▸ **YOUR INSTRUCTIONS**
From the records below, set down exactly the lines starting with the line that contains "Phe18Gln laid onto" and going on through the line that contains "## Round 2: Asn53Phe". Nothing else is wanted.

▸ **Excerpts from a dataset**
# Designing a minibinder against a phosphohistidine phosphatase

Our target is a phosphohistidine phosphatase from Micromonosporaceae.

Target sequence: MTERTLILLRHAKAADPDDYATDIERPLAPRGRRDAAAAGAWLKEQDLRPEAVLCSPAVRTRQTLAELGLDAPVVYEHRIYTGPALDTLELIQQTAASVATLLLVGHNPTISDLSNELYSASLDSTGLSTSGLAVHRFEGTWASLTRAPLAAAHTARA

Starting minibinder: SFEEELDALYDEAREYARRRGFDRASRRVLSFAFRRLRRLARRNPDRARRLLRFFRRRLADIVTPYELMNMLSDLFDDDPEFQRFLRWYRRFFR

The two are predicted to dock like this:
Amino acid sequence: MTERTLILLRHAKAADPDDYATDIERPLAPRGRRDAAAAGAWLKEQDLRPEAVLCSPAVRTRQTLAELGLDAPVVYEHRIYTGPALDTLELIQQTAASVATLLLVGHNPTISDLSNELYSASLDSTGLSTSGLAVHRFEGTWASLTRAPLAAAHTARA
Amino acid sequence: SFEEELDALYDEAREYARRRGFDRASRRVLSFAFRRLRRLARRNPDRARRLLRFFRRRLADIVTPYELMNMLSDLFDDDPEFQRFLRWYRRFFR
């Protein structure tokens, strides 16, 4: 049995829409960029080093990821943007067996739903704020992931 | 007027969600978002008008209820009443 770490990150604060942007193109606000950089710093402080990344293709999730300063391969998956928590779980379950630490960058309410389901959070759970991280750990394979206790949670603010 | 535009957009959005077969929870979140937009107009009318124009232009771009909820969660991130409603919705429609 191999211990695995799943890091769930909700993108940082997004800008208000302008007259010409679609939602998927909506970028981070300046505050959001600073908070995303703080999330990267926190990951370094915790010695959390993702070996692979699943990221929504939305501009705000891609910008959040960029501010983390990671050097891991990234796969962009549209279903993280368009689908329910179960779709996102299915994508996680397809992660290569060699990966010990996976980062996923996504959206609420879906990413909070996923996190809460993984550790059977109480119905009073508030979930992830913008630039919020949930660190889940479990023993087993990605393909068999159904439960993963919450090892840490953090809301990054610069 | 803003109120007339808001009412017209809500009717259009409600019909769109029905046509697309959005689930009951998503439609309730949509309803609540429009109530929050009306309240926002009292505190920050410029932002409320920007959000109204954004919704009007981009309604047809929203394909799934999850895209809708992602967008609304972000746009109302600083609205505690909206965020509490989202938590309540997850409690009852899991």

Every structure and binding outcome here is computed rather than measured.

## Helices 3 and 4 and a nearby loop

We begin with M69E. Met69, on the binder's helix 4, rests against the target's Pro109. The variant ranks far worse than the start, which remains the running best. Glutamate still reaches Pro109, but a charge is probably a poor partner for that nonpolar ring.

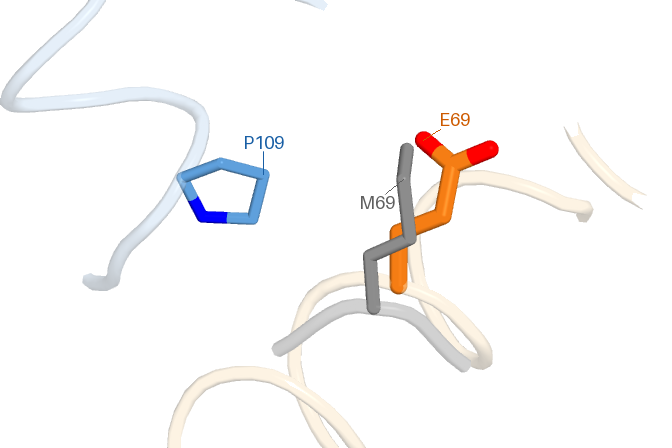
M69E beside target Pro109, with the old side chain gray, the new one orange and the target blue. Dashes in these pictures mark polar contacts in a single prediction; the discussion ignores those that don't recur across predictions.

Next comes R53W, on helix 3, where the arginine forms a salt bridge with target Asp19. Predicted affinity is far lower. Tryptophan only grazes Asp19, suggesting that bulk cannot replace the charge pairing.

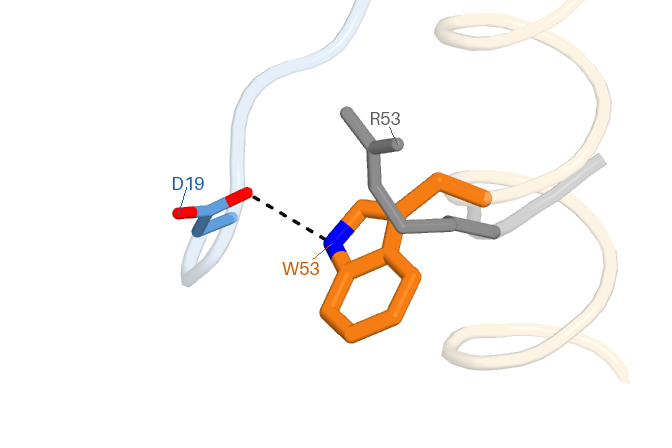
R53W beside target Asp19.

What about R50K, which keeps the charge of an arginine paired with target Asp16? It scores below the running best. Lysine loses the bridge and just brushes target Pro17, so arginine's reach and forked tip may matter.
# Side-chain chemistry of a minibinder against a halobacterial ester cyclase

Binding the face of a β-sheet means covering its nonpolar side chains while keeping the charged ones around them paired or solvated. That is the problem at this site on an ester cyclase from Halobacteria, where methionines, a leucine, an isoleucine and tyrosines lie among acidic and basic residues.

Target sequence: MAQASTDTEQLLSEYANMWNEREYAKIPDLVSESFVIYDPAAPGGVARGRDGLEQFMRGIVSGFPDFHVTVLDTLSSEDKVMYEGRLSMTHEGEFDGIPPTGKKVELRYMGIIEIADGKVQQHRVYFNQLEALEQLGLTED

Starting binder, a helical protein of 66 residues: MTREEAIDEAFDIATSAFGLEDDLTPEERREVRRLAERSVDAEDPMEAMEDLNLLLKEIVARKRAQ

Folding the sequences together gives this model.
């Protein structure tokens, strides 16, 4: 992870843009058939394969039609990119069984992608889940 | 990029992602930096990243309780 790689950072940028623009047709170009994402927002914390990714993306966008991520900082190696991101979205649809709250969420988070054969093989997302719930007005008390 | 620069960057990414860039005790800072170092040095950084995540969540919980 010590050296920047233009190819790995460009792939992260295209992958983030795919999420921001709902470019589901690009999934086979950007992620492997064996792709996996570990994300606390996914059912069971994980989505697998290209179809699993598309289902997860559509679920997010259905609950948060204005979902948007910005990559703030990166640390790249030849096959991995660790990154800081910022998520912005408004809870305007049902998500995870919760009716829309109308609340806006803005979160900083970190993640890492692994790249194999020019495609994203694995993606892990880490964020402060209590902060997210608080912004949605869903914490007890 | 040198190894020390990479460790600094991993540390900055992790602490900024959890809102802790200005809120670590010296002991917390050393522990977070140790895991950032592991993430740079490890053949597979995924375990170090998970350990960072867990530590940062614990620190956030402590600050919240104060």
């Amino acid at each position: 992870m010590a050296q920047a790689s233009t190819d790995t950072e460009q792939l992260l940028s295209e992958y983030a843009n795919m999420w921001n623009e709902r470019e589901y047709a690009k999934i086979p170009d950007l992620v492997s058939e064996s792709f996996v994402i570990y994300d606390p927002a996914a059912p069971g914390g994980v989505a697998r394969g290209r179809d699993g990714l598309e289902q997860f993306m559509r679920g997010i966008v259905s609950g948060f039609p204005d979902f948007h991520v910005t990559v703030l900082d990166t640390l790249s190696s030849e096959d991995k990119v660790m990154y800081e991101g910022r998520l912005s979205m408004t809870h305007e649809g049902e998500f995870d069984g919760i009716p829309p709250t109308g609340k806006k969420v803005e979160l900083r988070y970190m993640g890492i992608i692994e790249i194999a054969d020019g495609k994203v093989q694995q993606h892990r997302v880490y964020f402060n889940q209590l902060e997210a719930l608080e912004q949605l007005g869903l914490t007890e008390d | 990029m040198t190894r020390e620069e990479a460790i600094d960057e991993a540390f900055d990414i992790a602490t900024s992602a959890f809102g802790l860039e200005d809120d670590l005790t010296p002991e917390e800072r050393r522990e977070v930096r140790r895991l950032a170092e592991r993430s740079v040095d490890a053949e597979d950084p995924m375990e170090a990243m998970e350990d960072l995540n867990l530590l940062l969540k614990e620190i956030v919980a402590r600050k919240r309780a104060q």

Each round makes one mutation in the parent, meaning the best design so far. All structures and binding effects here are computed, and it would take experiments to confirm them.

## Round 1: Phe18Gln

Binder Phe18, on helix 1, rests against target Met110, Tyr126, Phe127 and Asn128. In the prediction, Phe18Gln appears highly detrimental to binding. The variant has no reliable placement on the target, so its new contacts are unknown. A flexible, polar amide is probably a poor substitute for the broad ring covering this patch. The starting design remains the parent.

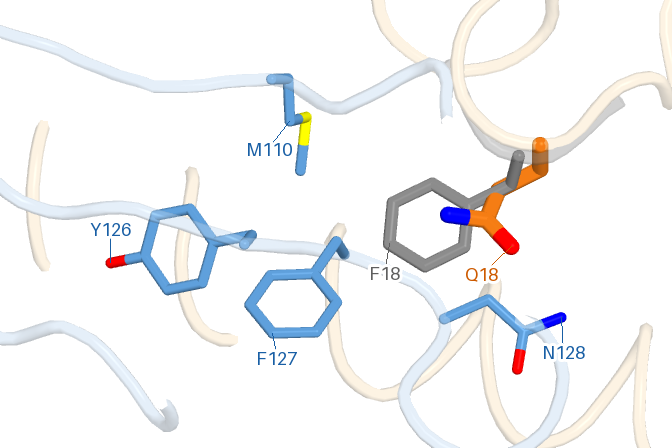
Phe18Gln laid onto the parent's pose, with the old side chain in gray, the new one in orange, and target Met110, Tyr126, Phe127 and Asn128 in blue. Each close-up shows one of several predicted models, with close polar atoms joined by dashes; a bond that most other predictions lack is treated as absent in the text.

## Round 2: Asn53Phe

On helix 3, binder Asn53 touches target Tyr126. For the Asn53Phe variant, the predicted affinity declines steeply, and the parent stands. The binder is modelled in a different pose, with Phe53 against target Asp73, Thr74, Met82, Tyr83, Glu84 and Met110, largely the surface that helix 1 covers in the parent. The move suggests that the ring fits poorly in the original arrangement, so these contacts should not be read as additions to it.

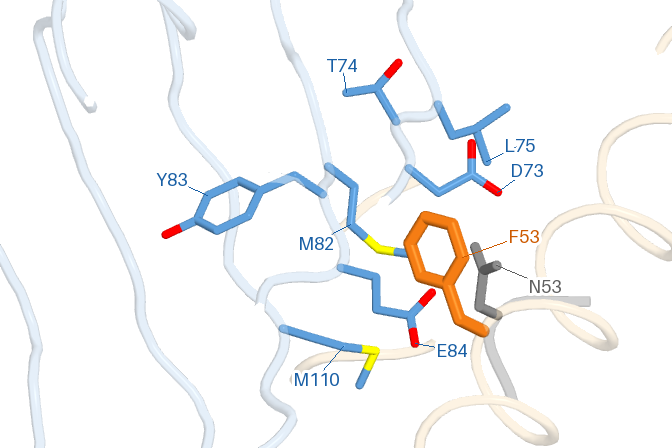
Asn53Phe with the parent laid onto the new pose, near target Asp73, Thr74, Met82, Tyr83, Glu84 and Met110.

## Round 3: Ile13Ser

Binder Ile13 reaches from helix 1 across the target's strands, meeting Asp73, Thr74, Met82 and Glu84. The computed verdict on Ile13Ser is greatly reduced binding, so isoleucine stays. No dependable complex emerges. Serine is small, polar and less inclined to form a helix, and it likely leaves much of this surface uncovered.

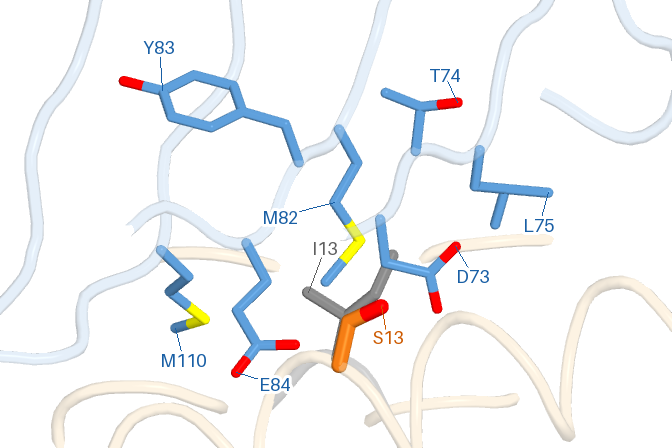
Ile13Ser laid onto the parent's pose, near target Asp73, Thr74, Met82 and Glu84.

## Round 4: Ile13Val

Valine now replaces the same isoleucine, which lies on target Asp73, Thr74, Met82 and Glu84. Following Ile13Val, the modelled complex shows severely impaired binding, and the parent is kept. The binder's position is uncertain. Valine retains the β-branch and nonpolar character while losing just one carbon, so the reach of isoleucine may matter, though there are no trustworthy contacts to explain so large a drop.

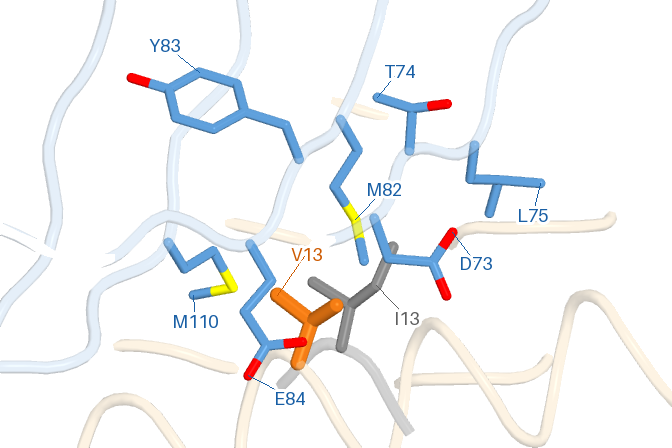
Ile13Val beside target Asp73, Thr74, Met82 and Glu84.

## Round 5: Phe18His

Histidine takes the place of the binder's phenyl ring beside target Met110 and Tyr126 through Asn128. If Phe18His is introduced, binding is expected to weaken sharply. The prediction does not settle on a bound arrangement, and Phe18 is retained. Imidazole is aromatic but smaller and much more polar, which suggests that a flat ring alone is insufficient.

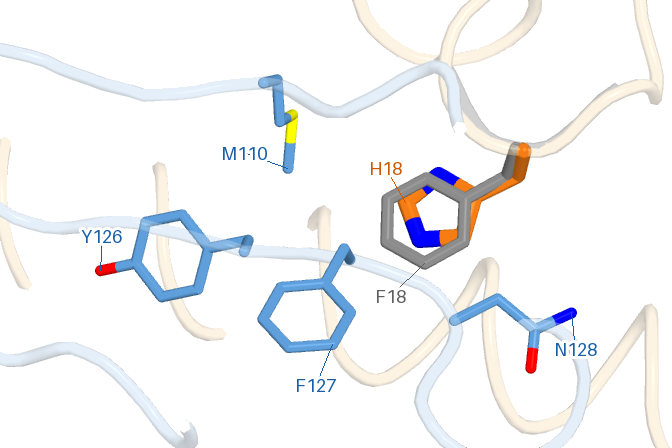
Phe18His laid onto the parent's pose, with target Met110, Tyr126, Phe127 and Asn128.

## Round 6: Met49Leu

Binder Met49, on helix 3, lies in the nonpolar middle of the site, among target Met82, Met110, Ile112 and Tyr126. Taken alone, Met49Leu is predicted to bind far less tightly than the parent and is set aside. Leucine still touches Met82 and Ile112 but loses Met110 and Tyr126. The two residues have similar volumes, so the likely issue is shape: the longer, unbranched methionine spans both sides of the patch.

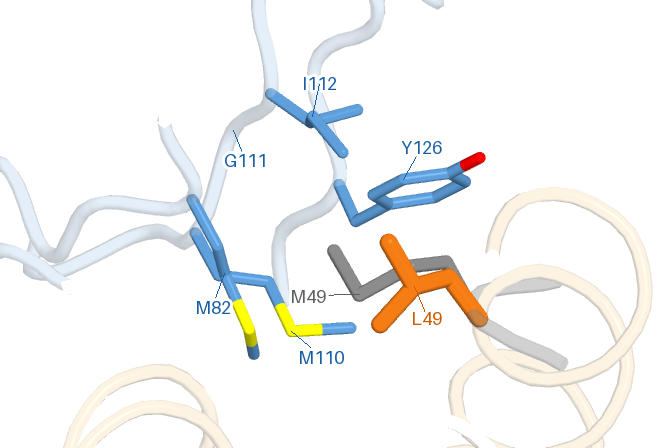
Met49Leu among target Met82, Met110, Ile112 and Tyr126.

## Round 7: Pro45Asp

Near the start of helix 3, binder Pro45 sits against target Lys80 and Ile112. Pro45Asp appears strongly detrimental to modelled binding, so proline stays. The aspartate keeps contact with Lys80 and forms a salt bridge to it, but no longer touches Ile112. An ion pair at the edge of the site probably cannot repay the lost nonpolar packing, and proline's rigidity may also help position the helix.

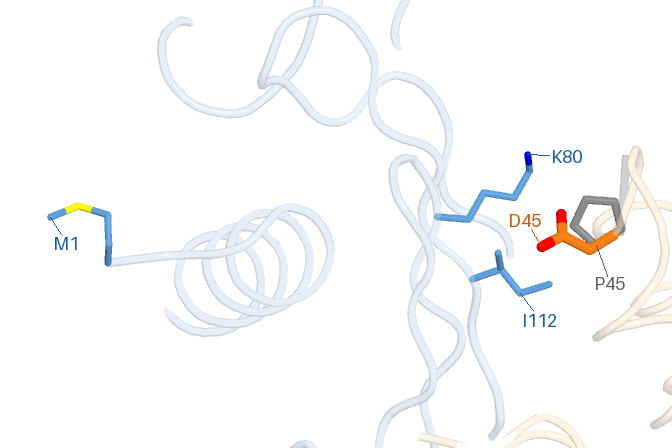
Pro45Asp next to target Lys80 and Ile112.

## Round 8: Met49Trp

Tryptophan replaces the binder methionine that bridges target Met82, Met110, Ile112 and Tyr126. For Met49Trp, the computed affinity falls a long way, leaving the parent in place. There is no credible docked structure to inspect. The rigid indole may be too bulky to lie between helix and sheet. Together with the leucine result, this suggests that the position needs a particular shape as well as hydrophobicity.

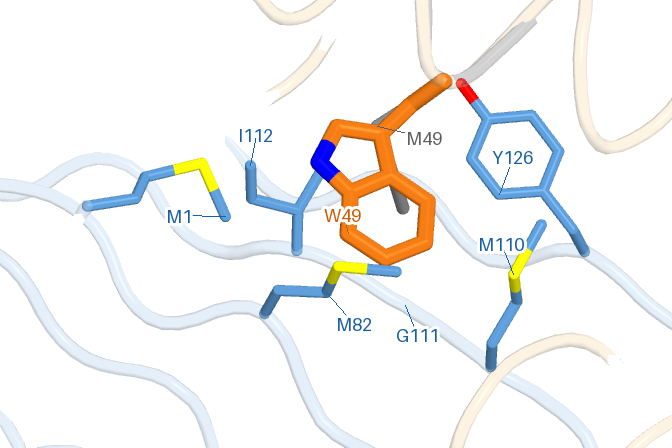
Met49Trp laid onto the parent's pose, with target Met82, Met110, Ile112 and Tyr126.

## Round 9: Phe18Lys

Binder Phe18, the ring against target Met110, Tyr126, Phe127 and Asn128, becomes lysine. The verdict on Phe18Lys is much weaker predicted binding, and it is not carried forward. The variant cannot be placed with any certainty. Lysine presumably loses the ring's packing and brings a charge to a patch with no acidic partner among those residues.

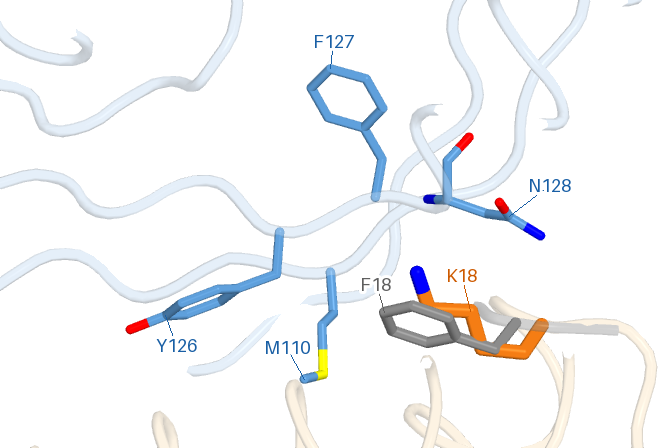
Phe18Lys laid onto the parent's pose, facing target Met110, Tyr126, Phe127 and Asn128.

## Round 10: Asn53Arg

▸ **ANSWER BOX**
Phe18Gln laid onto the parent's pose, with the old side chain in gray, the new one in orange, and target Met110, Tyr126, Phe127 and Asn128 in blue. Each close-up shows one of several predicted models, with close polar atoms joined by dashes; a bond that most other predictions lack is treated as absent in the text.

## Round 2: Asn53Phe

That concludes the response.